Paul and I have been working on Alexander, our ideal strategy game, for five years now. But for the last six months we've been on a hot streak, churning out tons of pictures, programs, designs, documents, mockups, icons, posters, t-shirts, playing pieces, essays, film clips, algorithms and e-mail.
The interesting thing about this project, as Paul observed on a recent tape, is that almost all the work has been done in cyberspace: over the internet and through America Online. Paul and I are cyberspace pioneers and our ponarv, I now realize, is a case study in how two people can work together without coming within a thousand miles of each other.
Part of our success lies in our clearly defined roles. Paul is the programmer and I am the algorithmist. I do the daydreaming and Paul does the coding. We are both free to do an enormous amount of exploring and experimenting without interfering with each other.
But in order to make any progress we have to constantly give and receive feedback.
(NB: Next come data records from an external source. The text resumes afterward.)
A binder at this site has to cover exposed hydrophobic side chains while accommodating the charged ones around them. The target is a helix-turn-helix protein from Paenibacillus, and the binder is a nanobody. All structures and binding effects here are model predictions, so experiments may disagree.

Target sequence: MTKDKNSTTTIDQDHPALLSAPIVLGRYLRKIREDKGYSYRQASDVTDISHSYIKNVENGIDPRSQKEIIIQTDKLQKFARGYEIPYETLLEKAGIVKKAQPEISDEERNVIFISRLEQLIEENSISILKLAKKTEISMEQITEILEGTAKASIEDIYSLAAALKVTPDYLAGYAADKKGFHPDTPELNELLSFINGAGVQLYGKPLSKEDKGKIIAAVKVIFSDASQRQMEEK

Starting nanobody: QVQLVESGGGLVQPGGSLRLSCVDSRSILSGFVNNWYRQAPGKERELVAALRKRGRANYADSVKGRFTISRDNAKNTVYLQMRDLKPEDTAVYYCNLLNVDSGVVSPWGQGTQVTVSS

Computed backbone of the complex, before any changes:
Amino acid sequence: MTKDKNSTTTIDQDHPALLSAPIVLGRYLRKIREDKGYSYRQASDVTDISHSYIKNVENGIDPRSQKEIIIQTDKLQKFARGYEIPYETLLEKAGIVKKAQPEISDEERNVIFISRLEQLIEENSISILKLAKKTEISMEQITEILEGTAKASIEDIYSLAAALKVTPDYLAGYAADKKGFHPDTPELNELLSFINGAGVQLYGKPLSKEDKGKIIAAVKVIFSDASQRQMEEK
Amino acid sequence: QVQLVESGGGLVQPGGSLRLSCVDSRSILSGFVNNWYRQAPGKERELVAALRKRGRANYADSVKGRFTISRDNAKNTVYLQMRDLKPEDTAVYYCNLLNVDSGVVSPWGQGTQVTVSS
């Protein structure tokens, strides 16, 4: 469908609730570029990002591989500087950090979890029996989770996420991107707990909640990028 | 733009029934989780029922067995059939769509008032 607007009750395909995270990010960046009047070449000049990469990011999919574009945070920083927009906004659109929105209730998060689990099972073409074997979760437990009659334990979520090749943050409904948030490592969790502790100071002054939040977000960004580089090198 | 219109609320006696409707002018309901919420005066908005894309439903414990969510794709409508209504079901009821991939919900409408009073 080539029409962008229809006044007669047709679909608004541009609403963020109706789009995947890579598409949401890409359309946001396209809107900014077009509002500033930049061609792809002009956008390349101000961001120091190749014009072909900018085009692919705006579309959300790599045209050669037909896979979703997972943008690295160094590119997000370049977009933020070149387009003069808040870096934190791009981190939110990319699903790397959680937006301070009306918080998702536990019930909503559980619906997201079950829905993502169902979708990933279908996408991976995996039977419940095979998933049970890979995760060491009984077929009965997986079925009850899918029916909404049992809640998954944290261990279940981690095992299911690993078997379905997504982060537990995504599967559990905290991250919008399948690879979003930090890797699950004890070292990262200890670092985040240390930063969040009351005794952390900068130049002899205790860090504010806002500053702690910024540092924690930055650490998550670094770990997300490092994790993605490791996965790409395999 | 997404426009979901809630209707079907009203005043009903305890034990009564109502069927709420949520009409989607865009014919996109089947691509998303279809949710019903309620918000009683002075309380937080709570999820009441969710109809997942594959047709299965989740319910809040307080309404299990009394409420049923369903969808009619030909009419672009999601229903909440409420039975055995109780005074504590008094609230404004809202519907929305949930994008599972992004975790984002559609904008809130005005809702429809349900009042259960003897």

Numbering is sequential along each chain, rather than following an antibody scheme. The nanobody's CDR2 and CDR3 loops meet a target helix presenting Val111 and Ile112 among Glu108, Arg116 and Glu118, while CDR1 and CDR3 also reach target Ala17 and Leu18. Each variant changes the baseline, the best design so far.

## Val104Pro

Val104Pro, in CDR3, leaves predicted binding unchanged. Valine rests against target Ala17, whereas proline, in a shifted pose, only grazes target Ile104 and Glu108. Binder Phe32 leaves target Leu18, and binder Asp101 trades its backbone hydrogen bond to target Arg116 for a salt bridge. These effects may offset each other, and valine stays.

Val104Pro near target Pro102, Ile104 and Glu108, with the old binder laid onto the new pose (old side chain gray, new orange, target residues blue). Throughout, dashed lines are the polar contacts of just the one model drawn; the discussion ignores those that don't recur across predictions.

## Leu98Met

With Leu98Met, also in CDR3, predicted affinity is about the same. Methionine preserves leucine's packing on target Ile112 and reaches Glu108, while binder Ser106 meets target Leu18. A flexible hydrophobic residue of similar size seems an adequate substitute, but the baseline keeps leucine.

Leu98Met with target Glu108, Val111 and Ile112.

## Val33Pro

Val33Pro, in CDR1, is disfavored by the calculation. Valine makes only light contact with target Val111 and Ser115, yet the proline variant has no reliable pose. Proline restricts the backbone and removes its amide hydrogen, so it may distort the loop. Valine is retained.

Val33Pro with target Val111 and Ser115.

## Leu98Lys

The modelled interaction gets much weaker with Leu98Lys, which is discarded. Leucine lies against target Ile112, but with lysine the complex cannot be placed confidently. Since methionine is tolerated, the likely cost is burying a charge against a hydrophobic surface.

This means we have to find tangible ways of expressing our work and transmitting these expressions back and forth without undue delay.
Paul's tool for expressing himself is his C++ compiler with which he can create working programs. Although I also write programs (in HyperCard and OracleCard) to try out algorithms or simulate interfaces, my primary tools are graphic: SuperPaint and PhotoShop. These tools allow me to think visually and capture ideas as pictures (or icons or screenshots or piece designs). I have also used Morph and Quicktime to create brief movies of spinning globes.
America Online makes it possible for us to quickly send these programs and pictures back and forth. I can actually run one of Paul's programs, capture a screenshot, pull out a detail and elaborate on it, attach the resulting color graphics to a word processing file, and shoot it all back to him for further revisions. Paul can download one of my designs for a dialog box, incorporate it into his program, and return a working version for testing.
We do an enormous amount of writing along the way, some of it in illustrated word processing documents that we can mark up in colored text and pass back and forth, but most of it in e-mail. E-mail is a wonderful medium which provides the immediacy of a phone conversation and the permanence of letters. During our sometimes vigorous e-mail debates we can easily refer to previous arguments and benefit from a complete historical record of our progress.
Running parallel to this frantic electronic volley is our weekly exchange of audiotapes. I think these tapes play a subtle yet vital role by keeping us psychologically intouch. The tapes provide an entirely different channel of communication, adding a depth to our written messages and generating new ideas. During the course of a quiet monologue we sometimes say things that would never occur to our typing fingers.
Even when Paul is on the road I can reach him over the internet. We can upload our results in the middle of the night as we create them, and wait until we are ready to receive the next download. If a real-time exchange is necessary, we can convene an on-line conference in a private room and later refer to a transcript of that conversation. I now take tape notes using my Newton and could easily upload them. And it won't be too long before we can transmit our audiotapes over the wire as well.
I still worry that the information superhighway will continue the trend towards increased isolation. But Paul and I have shown that this same technology can also bring people together in ways that were never possible before.